[Try it]:
Lines from the entries below that hold "runs" form the answer; copy all of them.

[[ Data records, beginning ]]

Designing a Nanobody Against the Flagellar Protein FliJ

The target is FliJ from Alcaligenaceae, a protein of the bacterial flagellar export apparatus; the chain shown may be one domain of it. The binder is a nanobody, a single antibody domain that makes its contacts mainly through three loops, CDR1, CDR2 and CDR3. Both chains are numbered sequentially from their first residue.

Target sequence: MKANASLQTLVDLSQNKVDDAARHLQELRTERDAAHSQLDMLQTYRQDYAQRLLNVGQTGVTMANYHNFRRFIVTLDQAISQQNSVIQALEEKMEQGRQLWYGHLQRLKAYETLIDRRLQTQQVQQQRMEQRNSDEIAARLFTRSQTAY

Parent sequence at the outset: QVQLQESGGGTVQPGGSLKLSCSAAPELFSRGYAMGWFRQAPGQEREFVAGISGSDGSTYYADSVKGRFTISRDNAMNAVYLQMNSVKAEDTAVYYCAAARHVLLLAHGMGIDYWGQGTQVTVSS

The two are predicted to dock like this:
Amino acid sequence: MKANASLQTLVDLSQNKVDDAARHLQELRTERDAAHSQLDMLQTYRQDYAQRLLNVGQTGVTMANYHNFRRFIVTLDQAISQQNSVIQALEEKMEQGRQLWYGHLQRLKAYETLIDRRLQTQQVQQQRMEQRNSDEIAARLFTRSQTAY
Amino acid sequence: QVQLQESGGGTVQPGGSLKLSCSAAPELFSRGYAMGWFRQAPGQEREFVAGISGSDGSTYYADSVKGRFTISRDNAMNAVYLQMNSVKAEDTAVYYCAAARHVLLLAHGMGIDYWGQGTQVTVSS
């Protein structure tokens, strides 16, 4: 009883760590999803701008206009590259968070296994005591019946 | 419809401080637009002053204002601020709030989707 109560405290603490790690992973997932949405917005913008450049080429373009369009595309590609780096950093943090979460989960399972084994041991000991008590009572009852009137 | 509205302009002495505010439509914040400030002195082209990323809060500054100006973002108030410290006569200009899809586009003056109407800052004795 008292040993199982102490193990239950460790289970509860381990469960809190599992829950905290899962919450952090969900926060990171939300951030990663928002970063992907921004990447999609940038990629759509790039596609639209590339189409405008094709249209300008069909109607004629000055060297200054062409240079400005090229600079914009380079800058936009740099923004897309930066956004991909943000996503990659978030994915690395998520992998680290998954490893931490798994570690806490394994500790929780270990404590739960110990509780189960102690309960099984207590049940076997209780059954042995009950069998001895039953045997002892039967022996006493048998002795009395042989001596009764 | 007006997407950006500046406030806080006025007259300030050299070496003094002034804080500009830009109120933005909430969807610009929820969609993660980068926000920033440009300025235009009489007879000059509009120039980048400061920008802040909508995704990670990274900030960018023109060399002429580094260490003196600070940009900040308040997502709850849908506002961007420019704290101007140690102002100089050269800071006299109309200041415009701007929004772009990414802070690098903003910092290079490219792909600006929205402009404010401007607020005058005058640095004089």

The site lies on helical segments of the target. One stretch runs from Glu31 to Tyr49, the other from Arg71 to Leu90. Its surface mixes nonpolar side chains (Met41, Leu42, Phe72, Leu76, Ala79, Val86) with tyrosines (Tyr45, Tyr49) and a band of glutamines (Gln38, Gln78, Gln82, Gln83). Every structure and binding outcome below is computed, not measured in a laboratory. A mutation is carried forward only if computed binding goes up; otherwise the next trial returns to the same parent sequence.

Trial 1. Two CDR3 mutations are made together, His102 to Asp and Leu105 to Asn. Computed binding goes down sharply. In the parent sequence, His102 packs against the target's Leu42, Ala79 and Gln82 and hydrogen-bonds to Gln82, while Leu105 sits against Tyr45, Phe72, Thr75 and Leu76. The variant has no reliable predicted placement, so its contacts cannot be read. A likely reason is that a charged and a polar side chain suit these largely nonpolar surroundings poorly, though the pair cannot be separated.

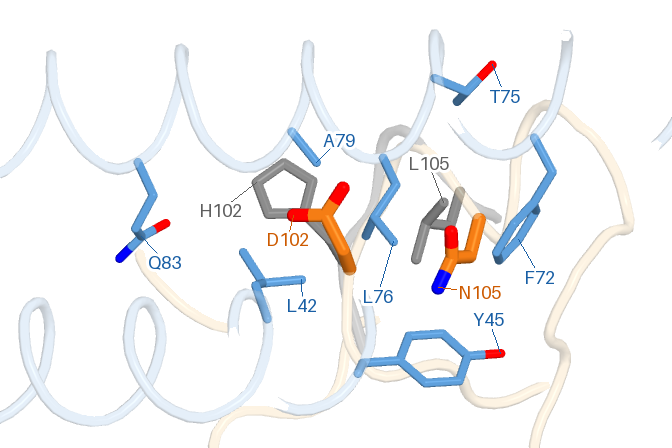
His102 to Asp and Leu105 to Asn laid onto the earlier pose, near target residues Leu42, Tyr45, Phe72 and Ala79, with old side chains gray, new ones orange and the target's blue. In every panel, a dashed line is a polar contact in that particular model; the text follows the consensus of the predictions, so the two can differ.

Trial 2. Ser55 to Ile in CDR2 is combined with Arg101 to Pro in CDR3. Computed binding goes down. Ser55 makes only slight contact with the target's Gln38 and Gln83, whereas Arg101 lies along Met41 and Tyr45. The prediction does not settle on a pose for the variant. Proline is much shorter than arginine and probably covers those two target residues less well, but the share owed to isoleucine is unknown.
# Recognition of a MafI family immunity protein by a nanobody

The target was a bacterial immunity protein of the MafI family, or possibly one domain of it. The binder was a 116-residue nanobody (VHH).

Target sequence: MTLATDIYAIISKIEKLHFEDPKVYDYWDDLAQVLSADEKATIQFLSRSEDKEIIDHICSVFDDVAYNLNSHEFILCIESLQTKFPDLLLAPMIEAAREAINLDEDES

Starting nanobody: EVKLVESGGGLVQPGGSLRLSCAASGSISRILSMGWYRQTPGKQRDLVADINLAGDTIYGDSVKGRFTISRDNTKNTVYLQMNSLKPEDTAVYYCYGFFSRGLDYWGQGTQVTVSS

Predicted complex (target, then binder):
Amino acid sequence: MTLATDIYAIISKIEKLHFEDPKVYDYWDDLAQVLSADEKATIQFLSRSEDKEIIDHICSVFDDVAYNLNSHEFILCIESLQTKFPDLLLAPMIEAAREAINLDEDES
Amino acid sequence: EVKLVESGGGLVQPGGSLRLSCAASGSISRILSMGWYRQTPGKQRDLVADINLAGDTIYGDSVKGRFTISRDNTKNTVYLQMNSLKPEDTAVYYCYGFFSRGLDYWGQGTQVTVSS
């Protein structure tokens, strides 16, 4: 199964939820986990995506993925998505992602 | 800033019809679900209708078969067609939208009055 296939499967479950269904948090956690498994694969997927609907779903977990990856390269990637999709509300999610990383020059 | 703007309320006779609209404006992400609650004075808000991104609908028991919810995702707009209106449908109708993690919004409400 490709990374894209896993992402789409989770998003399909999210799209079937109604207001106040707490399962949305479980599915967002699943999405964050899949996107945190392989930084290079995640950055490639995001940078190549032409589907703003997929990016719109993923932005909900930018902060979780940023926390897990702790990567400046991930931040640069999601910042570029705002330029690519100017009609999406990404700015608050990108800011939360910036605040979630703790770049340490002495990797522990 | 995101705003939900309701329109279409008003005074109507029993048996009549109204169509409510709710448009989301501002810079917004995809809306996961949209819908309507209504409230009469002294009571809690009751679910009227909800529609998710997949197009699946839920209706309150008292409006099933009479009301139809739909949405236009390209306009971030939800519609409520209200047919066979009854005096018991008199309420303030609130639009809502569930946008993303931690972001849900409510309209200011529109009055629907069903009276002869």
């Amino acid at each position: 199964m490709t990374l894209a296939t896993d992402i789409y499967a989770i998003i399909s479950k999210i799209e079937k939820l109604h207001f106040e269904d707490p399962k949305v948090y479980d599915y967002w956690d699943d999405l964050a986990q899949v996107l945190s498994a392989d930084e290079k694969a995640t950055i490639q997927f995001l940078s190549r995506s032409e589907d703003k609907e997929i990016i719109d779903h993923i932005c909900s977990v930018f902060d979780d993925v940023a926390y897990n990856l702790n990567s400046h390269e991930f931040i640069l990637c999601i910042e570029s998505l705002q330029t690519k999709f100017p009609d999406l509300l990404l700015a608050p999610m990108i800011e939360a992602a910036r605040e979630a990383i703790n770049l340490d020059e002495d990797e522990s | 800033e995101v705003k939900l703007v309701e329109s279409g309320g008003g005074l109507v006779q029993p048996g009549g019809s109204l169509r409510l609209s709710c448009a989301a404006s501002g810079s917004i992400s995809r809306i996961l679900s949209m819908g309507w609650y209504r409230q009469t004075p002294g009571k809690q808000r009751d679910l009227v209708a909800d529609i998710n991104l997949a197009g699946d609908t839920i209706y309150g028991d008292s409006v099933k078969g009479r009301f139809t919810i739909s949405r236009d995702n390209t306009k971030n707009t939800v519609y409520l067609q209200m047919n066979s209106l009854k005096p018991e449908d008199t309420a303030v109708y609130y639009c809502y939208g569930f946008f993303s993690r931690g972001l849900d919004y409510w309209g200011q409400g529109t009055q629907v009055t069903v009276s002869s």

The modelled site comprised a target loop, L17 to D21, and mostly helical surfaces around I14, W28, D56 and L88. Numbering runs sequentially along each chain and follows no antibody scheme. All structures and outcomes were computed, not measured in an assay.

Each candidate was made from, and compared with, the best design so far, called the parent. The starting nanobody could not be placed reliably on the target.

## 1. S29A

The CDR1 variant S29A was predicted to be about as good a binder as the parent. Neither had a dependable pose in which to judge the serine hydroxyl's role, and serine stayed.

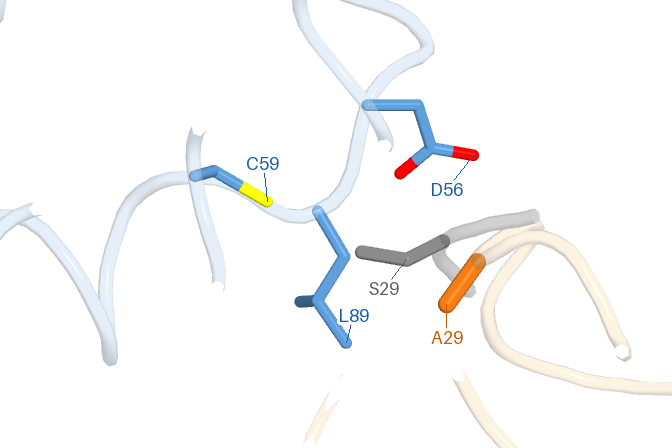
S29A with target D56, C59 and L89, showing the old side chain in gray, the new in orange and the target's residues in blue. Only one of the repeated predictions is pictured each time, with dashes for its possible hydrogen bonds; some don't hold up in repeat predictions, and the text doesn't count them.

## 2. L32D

[[ Data records, end ]]

[Reply]:
The site lies on helical segments of the target. One stretch runs from Glu31 to Tyr49, the other from Arg71 to Leu90. Its surface mixes nonpolar side chains (Met41, Leu42, Phe72, Leu76, Ala79, Val86) with tyrosines (Tyr45, Tyr49) and a band of glutamines (Gln38, Gln78, Gln82, Gln83). Every structure and binding outcome below is computed, not measured in a laboratory. A mutation is carried forward only if computed binding goes up; otherwise the next trial returns to the same parent sequence.
The modelled site comprised a target loop, L17 to D21, and mostly helical surfaces around I14, W28, D56 and L88. Numbering runs sequentially along each chain and follows no antibody scheme. All structures and outcomes were computed, not measured in an assay.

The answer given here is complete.